It’s hard luck being the neighbouring suburb to Diamond Creek. How can wattle ever compete with diamonds?
Wattle Glen the suburb doesn’t even boast a particularly large number of wattles. This small bushy ‘burb sits between aforementioned Diamond Creek, and the “end of the line” suburb of Hustbridge. In fact, if you’re looking for the main shopping precinct of Wattle Glen, you’ll probably accidentally end up in Hurstbridge itself. Wattle Glen doesn’t even have a shopping strip.
So, apart from the train station (which seems to consist mostly of a portable cop shop, thanks PSOs and the former state government), what is in Wattle Glen?
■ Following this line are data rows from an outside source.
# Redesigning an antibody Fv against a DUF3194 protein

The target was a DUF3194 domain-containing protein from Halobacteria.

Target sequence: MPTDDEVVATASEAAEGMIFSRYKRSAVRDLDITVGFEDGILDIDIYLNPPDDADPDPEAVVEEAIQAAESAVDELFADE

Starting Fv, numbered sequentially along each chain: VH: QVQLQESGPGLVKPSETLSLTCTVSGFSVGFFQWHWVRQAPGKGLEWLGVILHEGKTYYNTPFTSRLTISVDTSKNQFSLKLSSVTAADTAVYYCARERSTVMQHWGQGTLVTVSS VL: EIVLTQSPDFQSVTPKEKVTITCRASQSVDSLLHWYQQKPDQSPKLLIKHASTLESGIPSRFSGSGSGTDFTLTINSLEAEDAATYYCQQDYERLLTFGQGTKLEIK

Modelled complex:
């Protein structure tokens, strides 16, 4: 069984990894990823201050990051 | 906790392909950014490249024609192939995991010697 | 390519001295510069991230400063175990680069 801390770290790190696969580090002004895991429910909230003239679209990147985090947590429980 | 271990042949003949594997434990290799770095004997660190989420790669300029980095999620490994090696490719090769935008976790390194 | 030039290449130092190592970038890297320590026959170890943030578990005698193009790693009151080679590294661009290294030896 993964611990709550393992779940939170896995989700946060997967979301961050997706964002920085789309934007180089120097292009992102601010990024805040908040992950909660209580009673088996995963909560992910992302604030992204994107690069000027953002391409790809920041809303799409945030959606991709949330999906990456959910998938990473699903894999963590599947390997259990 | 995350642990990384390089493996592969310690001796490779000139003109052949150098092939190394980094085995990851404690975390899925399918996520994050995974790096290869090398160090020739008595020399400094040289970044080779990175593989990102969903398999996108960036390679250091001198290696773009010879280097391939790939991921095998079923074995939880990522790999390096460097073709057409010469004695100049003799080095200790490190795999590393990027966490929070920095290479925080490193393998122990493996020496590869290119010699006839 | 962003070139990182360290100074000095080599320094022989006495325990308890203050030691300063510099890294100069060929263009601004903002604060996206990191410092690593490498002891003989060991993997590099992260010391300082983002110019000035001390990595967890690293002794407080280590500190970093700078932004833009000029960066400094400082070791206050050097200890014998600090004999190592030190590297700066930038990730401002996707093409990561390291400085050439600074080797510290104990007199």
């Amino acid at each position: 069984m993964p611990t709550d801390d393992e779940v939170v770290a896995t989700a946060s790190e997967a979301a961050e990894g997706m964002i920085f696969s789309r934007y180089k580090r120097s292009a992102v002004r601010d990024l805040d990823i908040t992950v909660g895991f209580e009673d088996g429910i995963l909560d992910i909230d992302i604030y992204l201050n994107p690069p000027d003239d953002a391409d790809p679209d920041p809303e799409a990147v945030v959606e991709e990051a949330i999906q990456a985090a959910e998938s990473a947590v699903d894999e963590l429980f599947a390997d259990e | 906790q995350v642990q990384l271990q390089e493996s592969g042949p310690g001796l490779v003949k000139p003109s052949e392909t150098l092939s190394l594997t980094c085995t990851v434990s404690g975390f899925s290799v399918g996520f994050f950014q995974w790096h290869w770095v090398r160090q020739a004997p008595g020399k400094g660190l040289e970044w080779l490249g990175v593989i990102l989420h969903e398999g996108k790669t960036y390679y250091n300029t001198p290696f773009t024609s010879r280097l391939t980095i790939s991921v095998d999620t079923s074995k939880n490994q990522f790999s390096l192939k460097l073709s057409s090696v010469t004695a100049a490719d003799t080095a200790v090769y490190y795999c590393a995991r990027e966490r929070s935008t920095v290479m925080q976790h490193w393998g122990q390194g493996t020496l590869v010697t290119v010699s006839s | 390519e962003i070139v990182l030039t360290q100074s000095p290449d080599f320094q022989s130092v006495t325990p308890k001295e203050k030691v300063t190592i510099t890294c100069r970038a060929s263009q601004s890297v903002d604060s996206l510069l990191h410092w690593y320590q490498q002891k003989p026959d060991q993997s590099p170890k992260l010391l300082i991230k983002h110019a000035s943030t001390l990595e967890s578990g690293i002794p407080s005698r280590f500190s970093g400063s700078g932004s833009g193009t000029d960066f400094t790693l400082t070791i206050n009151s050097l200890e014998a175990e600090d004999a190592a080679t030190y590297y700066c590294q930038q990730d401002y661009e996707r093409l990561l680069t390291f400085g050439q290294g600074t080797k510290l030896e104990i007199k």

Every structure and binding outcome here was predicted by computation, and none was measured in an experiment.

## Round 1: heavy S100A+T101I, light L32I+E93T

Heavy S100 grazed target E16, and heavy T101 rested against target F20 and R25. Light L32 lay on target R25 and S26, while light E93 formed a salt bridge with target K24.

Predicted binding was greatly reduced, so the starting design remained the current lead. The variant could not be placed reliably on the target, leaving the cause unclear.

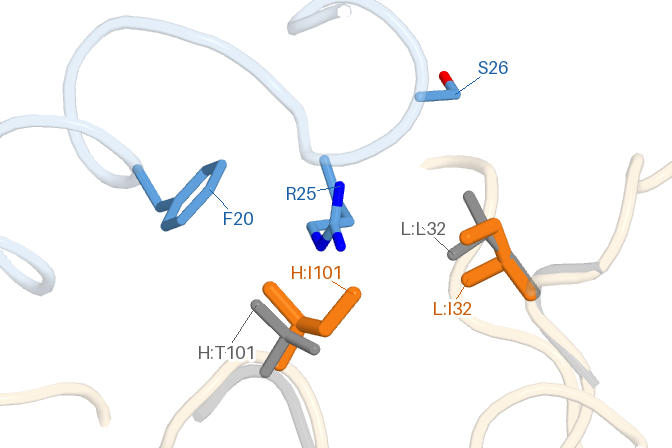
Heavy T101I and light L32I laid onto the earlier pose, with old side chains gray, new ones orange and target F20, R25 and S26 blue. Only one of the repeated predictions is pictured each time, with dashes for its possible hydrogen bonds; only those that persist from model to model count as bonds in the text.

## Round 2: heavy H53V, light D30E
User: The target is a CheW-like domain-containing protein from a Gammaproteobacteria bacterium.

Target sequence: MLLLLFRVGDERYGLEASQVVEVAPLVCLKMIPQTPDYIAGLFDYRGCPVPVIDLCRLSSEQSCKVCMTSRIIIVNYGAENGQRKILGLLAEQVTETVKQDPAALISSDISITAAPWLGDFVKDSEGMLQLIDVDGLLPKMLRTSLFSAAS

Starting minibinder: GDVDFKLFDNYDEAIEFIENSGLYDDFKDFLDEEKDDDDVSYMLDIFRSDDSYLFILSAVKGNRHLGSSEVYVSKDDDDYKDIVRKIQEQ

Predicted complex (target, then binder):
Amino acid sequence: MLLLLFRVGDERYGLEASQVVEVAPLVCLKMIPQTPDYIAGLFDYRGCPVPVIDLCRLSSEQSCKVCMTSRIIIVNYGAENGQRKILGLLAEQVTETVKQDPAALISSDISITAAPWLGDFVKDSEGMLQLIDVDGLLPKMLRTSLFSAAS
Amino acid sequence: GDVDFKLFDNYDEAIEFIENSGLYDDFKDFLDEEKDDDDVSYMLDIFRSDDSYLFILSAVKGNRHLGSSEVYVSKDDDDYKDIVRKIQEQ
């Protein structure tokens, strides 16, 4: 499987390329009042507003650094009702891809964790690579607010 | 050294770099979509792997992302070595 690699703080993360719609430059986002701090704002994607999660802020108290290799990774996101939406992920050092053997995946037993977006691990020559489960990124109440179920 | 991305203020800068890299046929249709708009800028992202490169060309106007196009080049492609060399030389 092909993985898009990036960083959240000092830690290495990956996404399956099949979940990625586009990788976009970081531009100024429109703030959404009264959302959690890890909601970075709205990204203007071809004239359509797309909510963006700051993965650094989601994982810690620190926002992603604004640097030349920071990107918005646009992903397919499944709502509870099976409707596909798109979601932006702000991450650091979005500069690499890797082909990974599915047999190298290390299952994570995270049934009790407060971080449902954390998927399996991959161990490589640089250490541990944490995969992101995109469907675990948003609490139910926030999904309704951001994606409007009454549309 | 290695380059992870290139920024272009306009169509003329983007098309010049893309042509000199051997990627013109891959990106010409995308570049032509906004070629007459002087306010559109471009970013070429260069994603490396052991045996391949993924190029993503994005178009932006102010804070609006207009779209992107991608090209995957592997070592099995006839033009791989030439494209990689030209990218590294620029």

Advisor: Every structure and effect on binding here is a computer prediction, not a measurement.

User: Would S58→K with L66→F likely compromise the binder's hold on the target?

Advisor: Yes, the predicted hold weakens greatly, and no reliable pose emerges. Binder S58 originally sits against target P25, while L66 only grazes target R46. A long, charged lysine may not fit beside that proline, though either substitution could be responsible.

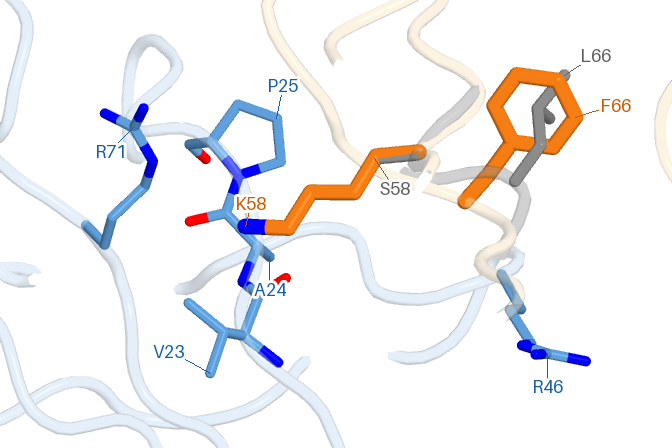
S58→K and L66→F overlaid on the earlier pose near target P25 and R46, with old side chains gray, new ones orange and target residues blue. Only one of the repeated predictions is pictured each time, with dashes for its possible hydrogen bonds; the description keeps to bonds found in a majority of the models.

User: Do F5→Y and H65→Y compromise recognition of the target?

Well, snakes, according to Diamond Creek local Mark “the Snake Hunter” Pelley. “I find tiger snakes almost all over Melbourne, especially in Wattle Glen, Eltham and Diamond Creek area,” he reports. But don’t get too cocky, inner-city folk. Pelley says they’re very common in inner suburbs like Northcote, Fairfield and Ivanhoe, too.
Glen Ferrarotto moved from Eltham onto a large property in Wattle Glen last month, and found himself with an interesting mid-winter house-warming present
“I’d had the keys for two days and was moving some building materials from around the house and heard an audible hiss from under a piece of wood,” the new resident says. “I went back to have another look, and lo and behold, a small tiger snake popped his head up again and hissed at me!”
Ferrarotto’s wife called up The Snake Hunter, and, while waiting the few minutes for him to arrive, the family of four practiced their “snake drill”.
“I didn’t expect to see one this time of year,” says Ferrarotto. “We’re likely to see them in summer, we have two dams, and I’m happy to have snakes in and around the property – that’s a given where we live. But that close to the house is not ideal!”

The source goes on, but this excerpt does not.